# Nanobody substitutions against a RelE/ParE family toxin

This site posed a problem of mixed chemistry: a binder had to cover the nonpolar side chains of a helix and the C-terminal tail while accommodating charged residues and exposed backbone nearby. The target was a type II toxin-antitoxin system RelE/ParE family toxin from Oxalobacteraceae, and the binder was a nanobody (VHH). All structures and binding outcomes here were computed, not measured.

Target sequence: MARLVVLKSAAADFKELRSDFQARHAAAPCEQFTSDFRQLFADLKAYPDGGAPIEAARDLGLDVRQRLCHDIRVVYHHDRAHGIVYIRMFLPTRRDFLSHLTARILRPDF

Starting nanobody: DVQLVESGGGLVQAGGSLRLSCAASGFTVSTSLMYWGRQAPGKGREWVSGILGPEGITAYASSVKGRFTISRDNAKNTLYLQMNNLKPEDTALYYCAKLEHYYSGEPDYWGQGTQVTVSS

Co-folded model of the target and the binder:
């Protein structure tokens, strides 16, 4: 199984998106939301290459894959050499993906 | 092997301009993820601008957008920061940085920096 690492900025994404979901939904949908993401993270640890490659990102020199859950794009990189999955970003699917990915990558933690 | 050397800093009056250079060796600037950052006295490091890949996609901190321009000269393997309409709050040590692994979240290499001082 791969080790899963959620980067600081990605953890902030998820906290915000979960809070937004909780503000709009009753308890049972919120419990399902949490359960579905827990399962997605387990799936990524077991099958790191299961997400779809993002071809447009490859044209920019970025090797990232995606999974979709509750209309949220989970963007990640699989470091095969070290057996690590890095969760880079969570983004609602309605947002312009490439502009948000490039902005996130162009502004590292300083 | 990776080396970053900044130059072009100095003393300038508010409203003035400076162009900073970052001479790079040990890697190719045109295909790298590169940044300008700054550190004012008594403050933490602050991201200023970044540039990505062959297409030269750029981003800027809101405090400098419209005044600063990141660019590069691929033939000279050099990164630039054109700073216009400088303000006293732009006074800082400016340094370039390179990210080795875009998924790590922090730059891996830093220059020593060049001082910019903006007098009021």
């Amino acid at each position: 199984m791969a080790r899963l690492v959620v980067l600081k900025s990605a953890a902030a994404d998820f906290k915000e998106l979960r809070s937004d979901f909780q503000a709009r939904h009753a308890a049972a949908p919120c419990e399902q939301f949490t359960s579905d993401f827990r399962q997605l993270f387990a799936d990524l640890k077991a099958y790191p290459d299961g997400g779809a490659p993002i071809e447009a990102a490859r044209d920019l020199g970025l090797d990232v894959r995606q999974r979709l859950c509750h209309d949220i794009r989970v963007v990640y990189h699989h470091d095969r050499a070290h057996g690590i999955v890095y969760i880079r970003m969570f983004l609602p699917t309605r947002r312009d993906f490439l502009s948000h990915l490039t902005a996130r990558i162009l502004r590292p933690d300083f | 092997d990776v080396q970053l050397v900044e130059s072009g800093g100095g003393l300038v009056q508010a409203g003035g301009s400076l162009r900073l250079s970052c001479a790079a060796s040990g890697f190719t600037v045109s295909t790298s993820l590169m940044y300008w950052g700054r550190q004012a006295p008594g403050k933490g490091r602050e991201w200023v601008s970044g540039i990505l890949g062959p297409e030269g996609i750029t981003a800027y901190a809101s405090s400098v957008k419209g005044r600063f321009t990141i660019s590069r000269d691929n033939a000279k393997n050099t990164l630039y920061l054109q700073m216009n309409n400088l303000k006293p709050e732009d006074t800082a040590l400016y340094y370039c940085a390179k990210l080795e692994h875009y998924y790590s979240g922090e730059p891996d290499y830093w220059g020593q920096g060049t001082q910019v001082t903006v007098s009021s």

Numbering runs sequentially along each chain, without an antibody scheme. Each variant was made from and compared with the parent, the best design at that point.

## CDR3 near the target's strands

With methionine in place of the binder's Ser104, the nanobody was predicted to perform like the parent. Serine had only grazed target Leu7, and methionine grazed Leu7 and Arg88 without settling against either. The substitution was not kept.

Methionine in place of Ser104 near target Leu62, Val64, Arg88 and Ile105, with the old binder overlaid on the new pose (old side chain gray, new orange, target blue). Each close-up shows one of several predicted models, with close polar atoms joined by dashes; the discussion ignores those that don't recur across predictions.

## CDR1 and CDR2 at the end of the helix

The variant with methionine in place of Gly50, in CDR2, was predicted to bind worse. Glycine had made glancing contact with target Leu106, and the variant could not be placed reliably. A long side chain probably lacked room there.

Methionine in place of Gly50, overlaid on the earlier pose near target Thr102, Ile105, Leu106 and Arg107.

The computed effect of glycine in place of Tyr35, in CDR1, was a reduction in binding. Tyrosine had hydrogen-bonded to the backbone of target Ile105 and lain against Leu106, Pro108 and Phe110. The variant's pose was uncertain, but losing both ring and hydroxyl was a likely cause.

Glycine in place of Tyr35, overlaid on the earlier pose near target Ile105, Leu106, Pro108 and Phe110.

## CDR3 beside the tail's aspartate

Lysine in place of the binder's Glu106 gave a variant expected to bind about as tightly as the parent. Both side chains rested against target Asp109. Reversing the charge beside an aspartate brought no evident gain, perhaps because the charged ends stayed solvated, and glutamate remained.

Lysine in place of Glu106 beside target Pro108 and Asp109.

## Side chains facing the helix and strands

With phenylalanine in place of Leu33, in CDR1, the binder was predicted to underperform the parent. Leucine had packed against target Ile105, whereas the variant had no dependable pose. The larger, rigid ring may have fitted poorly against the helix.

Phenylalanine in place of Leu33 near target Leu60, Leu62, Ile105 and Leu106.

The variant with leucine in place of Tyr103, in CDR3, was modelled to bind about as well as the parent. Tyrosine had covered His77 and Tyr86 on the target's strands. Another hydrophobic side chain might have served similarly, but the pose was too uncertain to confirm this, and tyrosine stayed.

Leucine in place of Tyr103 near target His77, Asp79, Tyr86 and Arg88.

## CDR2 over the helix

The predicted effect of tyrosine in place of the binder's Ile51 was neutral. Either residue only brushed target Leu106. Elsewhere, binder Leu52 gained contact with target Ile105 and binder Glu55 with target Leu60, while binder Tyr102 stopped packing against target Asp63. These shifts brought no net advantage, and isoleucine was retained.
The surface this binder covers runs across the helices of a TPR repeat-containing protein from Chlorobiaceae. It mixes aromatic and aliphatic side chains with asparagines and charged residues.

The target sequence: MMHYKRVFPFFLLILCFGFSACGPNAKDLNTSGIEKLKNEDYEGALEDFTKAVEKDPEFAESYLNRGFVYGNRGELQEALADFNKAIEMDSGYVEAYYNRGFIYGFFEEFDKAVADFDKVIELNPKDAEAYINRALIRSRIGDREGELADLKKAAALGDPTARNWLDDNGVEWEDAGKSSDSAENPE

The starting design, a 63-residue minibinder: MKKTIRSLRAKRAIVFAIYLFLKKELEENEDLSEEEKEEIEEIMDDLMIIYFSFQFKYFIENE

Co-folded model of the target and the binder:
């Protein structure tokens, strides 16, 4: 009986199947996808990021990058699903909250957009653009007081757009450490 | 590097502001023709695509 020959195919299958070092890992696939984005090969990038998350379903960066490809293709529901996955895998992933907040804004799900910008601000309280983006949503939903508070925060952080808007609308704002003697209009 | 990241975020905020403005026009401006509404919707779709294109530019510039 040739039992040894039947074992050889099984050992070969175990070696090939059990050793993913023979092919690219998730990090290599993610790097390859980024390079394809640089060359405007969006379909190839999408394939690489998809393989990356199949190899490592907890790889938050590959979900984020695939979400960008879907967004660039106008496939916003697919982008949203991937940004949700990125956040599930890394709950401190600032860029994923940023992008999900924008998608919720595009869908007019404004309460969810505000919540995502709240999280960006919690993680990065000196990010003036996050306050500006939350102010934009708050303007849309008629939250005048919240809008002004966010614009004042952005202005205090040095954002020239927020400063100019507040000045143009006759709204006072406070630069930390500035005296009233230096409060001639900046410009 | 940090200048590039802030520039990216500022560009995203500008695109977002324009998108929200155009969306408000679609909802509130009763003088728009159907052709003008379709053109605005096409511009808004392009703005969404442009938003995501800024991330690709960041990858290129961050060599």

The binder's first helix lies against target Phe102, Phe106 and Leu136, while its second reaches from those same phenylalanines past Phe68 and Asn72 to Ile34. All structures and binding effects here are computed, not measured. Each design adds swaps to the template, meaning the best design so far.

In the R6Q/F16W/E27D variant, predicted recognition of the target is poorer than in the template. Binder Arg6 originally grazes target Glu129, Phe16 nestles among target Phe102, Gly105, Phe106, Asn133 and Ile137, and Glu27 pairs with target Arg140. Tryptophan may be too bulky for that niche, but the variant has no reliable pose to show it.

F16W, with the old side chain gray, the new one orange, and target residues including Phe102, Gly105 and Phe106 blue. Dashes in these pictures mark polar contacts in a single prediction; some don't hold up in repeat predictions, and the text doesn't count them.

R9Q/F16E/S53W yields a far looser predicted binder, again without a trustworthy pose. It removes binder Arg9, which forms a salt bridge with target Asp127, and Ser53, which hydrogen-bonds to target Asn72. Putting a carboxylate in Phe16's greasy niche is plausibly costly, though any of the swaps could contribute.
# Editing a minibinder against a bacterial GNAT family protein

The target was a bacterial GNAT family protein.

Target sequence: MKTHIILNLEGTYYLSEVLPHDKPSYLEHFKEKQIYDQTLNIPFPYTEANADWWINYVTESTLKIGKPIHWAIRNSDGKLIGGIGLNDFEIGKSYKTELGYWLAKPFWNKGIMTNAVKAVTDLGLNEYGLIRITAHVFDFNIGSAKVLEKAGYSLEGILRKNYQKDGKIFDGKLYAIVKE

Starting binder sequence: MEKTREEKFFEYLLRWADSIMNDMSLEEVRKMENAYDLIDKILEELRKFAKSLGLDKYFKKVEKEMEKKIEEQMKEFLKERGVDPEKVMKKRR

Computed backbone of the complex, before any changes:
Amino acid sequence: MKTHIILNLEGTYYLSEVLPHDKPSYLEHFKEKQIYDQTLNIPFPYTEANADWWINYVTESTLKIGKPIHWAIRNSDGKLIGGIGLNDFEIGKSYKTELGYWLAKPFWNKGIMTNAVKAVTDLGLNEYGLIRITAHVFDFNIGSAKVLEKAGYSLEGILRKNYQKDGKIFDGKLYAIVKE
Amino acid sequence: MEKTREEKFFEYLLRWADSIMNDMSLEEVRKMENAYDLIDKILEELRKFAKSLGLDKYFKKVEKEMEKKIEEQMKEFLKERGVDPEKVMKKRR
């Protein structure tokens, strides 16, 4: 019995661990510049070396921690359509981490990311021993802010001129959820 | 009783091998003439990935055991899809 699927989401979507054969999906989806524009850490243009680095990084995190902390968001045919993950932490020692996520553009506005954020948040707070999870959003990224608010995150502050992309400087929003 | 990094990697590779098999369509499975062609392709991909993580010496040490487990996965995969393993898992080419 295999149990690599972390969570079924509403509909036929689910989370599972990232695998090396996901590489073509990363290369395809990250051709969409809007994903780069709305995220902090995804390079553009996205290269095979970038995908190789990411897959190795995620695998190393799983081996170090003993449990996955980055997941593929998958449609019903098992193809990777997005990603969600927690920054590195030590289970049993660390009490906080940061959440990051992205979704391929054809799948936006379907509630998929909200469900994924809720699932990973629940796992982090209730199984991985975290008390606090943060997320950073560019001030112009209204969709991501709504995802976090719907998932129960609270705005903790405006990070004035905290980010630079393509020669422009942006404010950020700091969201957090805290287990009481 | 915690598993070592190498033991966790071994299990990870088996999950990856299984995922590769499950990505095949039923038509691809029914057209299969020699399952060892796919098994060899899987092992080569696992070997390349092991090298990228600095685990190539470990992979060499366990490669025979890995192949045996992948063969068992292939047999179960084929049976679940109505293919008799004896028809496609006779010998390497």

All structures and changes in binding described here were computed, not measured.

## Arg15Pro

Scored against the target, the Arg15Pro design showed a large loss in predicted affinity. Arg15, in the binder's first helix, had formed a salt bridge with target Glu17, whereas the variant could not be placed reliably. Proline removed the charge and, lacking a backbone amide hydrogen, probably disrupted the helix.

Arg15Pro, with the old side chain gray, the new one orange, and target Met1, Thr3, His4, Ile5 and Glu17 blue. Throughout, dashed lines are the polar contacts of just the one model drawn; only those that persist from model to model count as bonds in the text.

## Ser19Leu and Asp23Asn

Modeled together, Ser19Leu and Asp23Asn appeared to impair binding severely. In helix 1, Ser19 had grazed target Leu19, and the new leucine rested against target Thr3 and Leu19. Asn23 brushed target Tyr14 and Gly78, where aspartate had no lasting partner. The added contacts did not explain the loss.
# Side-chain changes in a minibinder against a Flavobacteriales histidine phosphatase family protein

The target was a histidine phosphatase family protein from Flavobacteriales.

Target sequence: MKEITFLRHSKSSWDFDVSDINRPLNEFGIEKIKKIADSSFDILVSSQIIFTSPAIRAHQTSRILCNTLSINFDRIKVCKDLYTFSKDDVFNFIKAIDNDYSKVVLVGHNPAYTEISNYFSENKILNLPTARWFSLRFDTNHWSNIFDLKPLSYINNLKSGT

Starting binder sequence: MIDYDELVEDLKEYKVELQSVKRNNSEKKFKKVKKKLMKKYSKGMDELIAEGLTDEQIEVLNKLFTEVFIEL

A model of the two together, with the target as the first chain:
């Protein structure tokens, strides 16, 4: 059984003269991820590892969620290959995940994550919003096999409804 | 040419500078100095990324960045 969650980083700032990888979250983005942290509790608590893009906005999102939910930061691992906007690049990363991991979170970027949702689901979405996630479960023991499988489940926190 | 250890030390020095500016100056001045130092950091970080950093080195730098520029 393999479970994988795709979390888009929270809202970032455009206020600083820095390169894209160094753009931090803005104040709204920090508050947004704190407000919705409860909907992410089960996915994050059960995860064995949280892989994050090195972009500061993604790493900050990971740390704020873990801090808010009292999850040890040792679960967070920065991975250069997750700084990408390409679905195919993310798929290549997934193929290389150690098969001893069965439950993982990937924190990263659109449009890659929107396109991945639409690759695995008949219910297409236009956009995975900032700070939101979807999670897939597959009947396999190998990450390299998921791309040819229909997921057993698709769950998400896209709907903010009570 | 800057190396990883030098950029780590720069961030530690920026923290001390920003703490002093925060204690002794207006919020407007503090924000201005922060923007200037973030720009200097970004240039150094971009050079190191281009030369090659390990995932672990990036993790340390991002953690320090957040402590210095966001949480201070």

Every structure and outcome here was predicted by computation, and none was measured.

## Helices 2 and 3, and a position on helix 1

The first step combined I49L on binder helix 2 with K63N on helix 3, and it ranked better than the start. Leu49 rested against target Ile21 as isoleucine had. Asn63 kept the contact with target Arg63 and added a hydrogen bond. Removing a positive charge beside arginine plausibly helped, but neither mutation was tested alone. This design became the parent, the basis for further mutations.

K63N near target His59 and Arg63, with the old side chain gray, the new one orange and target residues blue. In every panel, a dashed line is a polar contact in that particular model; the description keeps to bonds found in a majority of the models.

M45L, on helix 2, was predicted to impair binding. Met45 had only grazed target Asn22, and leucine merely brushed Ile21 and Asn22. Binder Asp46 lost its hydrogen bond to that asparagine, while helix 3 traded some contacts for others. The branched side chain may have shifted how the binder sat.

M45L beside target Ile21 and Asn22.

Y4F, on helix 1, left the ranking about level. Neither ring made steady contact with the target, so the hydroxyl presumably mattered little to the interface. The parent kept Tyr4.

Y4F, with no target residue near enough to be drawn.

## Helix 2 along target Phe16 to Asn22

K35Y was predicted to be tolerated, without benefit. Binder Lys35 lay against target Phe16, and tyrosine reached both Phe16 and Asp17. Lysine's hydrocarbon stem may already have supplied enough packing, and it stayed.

★ ★ ★ ★ ★ ★ ★

** EXERCISE BRIEF **
Look through the material for "some". Copy each line that has it.

** RESULT FOR THIS TASK **
F16W, with the old side chain gray, the new one orange, and target residues including Phe102, Gly105 and Phe106 blue. Dashes in these pictures mark polar contacts in a single prediction; some don't hold up in repeat predictions, and the text doesn't count them.
M45L, on helix 2, was predicted to impair binding. Met45 had only grazed target Asn22, and leucine merely brushed Ile21 and Asn22. Binder Asp46 lost its hydrogen bond to that asparagine, while helix 3 traded some contacts for others. The branched side chain may have shifted how the binder sat.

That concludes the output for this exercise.